* Dataset records:
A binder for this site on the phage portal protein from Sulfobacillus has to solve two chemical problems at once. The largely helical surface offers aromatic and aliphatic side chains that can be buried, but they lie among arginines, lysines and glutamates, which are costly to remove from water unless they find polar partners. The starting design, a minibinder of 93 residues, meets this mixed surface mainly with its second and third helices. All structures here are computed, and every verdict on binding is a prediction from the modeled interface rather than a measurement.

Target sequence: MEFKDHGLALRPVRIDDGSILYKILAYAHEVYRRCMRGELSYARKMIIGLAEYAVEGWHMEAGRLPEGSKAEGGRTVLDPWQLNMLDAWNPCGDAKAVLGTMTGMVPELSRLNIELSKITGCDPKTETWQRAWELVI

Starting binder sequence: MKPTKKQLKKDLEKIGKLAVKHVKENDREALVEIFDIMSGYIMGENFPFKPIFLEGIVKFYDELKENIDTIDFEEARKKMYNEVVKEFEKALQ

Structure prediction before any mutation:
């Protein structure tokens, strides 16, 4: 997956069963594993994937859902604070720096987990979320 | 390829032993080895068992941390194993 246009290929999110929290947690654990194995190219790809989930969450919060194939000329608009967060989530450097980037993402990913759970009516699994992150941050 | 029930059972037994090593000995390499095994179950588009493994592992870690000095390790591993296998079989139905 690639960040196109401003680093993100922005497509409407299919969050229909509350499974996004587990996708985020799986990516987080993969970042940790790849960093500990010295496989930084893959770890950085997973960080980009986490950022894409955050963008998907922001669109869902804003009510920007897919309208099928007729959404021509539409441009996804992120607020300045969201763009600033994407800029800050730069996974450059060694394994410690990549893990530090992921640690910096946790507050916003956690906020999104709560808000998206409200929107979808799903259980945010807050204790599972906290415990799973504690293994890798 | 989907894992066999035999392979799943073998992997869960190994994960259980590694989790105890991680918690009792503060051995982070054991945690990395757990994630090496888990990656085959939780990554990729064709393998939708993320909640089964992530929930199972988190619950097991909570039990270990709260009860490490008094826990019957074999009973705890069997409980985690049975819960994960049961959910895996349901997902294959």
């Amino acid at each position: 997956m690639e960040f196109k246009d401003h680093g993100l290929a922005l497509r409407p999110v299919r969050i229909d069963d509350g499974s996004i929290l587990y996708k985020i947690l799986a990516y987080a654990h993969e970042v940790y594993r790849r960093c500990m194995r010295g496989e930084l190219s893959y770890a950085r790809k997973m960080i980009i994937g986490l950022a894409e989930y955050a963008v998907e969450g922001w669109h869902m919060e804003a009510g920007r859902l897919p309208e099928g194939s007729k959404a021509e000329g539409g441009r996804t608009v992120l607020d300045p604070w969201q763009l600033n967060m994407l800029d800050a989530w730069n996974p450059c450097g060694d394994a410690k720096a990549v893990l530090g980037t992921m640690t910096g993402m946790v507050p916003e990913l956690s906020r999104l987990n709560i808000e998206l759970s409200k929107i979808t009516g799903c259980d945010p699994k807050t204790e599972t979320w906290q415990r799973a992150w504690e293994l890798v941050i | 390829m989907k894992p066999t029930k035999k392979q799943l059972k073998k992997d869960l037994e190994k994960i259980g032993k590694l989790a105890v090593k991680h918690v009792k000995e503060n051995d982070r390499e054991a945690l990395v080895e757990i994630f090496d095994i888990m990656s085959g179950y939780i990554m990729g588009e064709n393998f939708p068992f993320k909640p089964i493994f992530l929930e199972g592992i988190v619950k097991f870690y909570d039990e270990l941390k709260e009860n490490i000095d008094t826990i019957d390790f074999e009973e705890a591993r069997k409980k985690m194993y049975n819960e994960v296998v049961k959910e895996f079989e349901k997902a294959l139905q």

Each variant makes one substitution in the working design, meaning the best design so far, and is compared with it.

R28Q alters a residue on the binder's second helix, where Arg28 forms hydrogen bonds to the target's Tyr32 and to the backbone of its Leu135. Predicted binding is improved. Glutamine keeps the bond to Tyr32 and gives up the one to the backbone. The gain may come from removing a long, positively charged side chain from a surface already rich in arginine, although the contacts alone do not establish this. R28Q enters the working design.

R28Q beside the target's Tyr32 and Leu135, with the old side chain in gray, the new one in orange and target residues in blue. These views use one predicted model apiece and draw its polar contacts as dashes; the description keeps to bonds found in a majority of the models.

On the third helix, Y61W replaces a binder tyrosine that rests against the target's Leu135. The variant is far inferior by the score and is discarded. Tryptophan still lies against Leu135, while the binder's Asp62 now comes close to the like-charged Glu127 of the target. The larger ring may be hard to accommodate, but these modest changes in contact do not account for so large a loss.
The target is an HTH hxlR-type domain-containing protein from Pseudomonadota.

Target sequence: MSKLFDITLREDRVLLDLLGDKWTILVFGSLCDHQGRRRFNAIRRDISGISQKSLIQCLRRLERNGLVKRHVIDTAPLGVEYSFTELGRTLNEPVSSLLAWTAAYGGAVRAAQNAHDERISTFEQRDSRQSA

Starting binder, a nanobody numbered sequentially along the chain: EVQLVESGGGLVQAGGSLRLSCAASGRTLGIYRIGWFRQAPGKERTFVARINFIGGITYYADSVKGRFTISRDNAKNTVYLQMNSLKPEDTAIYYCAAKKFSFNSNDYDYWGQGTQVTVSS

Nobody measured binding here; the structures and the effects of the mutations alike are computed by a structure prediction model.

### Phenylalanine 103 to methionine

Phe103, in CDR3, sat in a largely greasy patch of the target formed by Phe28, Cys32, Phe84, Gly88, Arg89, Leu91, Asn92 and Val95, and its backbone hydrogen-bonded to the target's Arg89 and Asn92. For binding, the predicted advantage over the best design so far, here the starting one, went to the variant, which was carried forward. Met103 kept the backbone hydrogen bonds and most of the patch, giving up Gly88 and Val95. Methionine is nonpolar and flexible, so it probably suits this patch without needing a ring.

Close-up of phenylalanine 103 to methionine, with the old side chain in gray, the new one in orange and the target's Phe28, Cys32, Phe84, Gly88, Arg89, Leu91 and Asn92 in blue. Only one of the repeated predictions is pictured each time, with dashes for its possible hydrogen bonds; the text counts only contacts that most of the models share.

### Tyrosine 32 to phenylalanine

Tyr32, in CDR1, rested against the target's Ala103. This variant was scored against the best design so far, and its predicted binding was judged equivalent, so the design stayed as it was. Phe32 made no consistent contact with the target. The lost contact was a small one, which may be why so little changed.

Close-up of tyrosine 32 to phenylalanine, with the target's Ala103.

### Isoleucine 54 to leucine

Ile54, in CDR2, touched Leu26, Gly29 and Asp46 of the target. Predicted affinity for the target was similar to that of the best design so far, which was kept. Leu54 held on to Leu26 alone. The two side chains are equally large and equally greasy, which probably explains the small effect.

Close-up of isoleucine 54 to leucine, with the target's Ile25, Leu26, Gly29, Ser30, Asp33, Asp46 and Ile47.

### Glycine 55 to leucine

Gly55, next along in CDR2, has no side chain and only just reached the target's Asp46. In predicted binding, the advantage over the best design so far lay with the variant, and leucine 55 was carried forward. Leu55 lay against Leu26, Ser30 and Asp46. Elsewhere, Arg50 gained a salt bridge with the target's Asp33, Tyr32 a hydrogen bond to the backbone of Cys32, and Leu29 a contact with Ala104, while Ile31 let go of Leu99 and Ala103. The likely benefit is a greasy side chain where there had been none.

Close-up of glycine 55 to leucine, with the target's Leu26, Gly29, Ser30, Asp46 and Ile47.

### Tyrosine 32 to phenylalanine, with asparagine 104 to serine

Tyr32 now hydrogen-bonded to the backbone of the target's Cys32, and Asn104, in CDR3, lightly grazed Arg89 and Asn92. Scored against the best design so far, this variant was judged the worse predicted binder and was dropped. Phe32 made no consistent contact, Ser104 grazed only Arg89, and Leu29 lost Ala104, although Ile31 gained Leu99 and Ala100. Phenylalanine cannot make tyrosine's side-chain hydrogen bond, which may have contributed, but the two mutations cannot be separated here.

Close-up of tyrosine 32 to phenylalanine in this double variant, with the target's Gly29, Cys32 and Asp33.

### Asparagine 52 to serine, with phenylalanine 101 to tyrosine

* About this task: If a line in the records above contains "from", copy that line.

* Reply to the task:
A binder for this site on the phage portal protein from Sulfobacillus has to solve two chemical problems at once. The largely helical surface offers aromatic and aliphatic side chains that can be buried, but they lie among arginines, lysines and glutamates, which are costly to remove from water unless they find polar partners. The starting design, a minibinder of 93 residues, meets this mixed surface mainly with its second and third helices. All structures here are computed, and every verdict on binding is a prediction from the modeled interface rather than a measurement.
R28Q alters a residue on the binder's second helix, where Arg28 forms hydrogen bonds to the target's Tyr32 and to the backbone of its Leu135. Predicted binding is improved. Glutamine keeps the bond to Tyr32 and gives up the one to the backbone. The gain may come from removing a long, positively charged side chain from a surface already rich in arginine, although the contacts alone do not establish this. R28Q enters the working design.
The target is an HTH hxlR-type domain-containing protein from Pseudomonadota.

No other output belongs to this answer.